Exercise goal
Your answer should consist of every line from the records that holds the string "Repeated".

* * * *

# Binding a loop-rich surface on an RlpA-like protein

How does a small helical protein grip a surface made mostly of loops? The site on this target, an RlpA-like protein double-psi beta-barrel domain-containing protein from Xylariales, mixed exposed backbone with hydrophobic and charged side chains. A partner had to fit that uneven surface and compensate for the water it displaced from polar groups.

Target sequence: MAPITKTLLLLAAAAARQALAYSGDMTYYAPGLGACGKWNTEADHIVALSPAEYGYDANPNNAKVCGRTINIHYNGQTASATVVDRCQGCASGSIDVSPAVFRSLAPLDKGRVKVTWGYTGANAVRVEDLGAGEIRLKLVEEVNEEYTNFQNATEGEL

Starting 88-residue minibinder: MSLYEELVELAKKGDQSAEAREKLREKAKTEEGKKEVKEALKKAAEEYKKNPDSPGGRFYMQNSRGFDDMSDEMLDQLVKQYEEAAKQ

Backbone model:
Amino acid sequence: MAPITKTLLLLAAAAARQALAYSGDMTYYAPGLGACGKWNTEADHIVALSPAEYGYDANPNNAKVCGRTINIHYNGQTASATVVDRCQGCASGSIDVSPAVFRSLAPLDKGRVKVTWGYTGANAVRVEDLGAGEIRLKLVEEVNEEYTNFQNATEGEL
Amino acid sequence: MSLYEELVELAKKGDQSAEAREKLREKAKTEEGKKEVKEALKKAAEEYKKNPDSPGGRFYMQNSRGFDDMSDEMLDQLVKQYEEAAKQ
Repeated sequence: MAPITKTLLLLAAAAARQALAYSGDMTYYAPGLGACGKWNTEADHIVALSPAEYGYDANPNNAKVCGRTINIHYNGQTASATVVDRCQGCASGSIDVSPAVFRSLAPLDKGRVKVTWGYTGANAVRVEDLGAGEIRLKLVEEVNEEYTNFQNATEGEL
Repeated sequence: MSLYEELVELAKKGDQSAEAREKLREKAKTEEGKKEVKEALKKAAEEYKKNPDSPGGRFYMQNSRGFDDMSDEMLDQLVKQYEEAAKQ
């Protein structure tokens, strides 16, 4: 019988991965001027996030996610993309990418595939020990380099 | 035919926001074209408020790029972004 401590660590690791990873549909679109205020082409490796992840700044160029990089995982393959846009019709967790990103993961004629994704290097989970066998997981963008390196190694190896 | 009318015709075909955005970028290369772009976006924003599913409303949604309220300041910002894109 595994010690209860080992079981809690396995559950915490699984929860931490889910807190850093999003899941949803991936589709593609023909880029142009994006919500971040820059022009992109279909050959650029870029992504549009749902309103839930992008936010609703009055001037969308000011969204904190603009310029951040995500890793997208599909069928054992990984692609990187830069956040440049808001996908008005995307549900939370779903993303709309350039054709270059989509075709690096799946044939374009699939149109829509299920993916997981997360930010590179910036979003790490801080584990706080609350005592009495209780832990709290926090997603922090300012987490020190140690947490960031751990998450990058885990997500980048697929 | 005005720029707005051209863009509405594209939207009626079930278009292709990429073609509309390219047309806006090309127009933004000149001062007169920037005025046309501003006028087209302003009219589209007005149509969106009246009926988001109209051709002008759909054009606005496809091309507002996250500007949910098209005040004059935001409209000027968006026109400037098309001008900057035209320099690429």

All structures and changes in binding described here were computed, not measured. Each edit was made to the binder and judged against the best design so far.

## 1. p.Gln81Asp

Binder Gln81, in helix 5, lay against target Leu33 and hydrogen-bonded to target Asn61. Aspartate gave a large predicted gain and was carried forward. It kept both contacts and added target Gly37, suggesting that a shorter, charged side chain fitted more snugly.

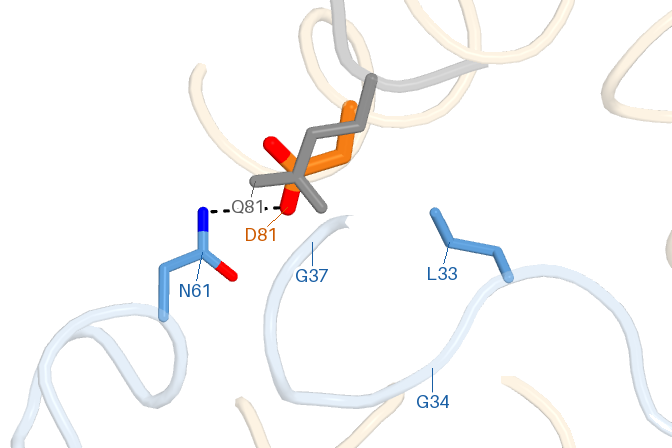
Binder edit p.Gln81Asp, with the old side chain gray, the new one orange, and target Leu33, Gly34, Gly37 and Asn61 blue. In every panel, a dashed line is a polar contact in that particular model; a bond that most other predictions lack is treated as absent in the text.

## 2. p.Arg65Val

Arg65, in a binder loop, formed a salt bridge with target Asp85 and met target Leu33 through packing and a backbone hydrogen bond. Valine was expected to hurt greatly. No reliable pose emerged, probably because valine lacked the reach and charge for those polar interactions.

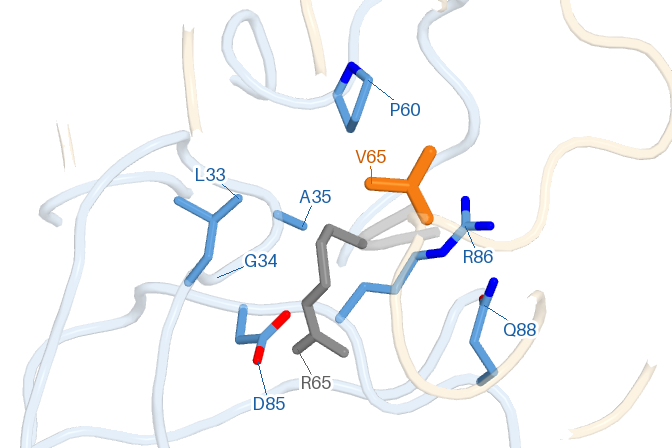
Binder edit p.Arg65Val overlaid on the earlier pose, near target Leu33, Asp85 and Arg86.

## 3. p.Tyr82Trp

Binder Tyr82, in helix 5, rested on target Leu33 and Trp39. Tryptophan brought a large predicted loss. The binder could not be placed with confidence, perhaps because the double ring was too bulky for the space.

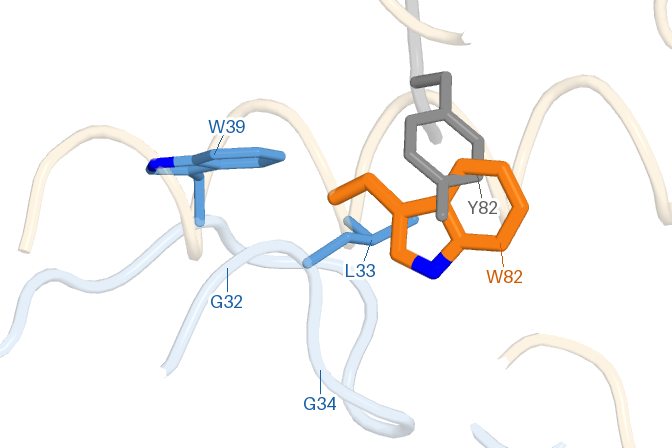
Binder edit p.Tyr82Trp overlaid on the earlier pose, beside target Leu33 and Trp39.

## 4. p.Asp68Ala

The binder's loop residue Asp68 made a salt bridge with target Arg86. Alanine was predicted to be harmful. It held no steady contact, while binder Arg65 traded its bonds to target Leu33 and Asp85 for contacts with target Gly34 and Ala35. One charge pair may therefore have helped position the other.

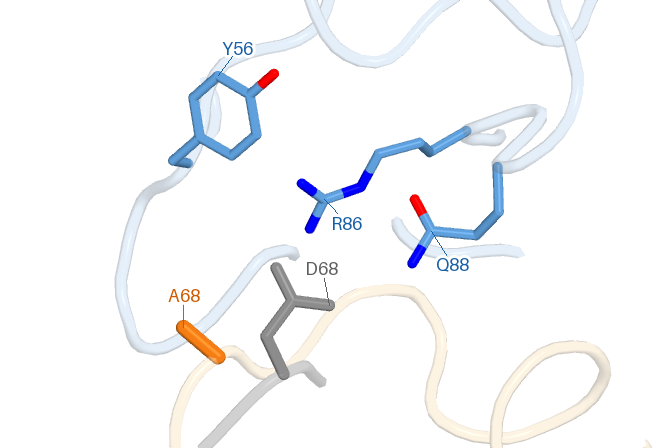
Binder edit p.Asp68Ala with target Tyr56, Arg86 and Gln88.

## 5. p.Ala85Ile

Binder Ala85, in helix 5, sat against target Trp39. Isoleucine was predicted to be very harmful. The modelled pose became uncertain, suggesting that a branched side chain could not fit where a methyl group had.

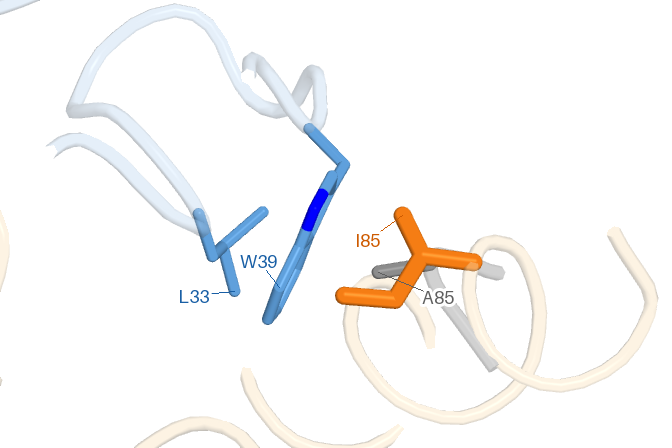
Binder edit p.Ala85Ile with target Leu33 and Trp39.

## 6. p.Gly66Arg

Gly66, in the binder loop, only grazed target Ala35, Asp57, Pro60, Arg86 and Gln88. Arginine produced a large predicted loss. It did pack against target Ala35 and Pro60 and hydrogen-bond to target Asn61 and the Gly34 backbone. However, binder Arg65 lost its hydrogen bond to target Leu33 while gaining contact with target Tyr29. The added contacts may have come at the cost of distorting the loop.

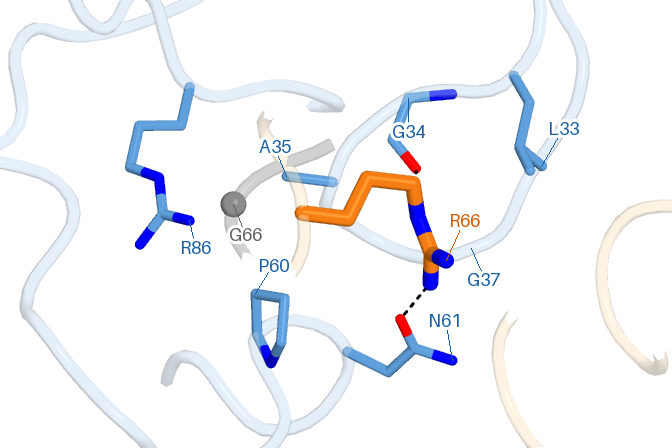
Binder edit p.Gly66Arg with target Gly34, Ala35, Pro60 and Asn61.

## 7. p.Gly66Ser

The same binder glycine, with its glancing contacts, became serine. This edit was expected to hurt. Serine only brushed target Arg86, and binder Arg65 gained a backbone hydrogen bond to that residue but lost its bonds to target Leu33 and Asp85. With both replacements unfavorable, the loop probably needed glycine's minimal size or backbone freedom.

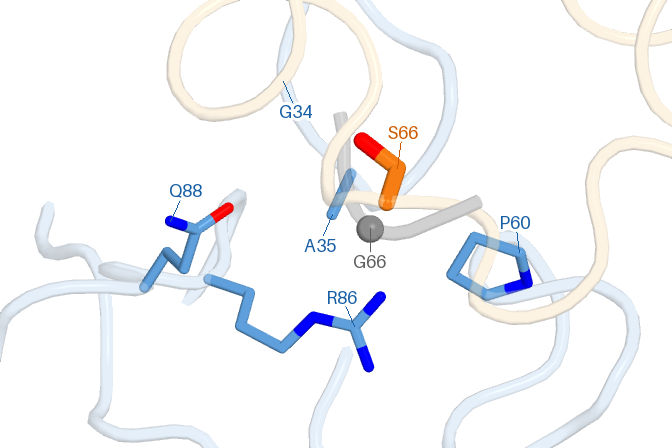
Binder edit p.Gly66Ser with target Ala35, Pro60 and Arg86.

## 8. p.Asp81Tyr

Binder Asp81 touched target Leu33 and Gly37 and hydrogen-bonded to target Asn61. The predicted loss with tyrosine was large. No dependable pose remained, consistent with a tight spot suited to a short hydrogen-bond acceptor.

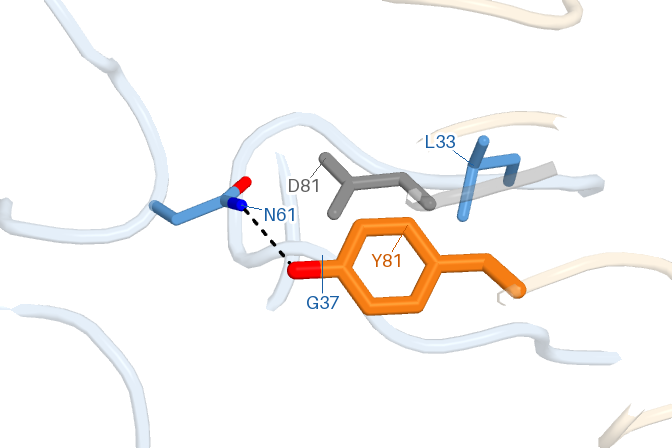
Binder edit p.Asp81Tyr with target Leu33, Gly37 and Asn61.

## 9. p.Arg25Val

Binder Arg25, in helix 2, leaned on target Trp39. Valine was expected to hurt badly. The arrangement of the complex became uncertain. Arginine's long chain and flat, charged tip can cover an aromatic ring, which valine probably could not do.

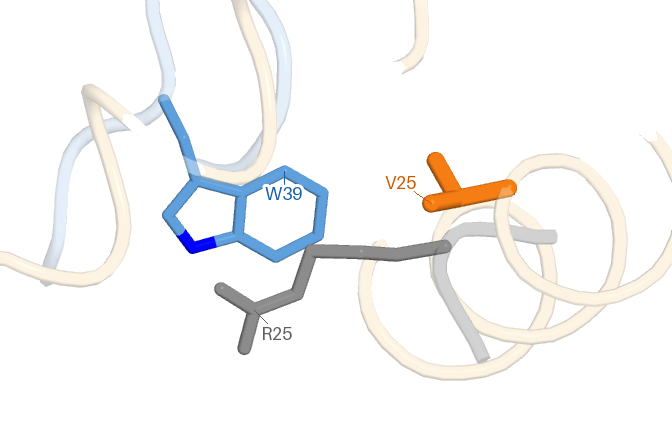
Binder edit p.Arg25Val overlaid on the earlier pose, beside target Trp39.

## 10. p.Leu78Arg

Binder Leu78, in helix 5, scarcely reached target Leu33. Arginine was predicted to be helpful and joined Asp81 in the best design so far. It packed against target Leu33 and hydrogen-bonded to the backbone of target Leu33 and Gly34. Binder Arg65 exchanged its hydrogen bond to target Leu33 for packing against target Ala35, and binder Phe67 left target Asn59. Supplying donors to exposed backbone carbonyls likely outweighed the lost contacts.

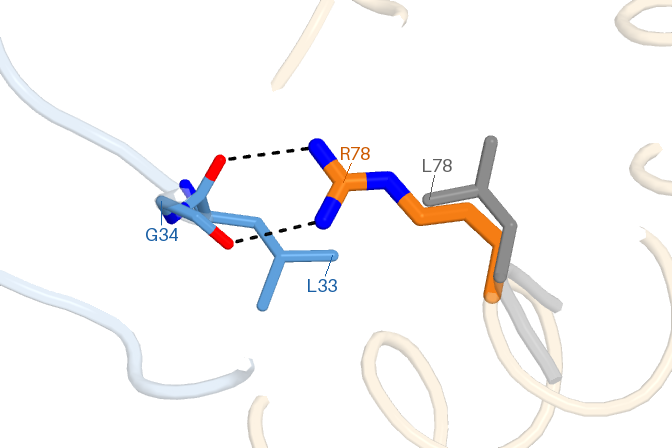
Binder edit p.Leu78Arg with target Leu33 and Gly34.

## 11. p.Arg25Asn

* * * *

Response box
Repeated sequence: MAPITKTLLLLAAAAARQALAYSGDMTYYAPGLGACGKWNTEADHIVALSPAEYGYDANPNNAKVCGRTINIHYNGQTASATVVDRCQGCASGSIDVSPAVFRSLAPLDKGRVKVTWGYTGANAVRVEDLGAGEIRLKLVEEVNEEYTNFQNATEGEL
Repeated sequence: MSLYEELVELAKKGDQSAEAREKLREKAKTEEGKKEVKEALKKAAEEYKKNPDSPGGRFYMQNSRGFDDMSDEMLDQLVKQYEEAAKQ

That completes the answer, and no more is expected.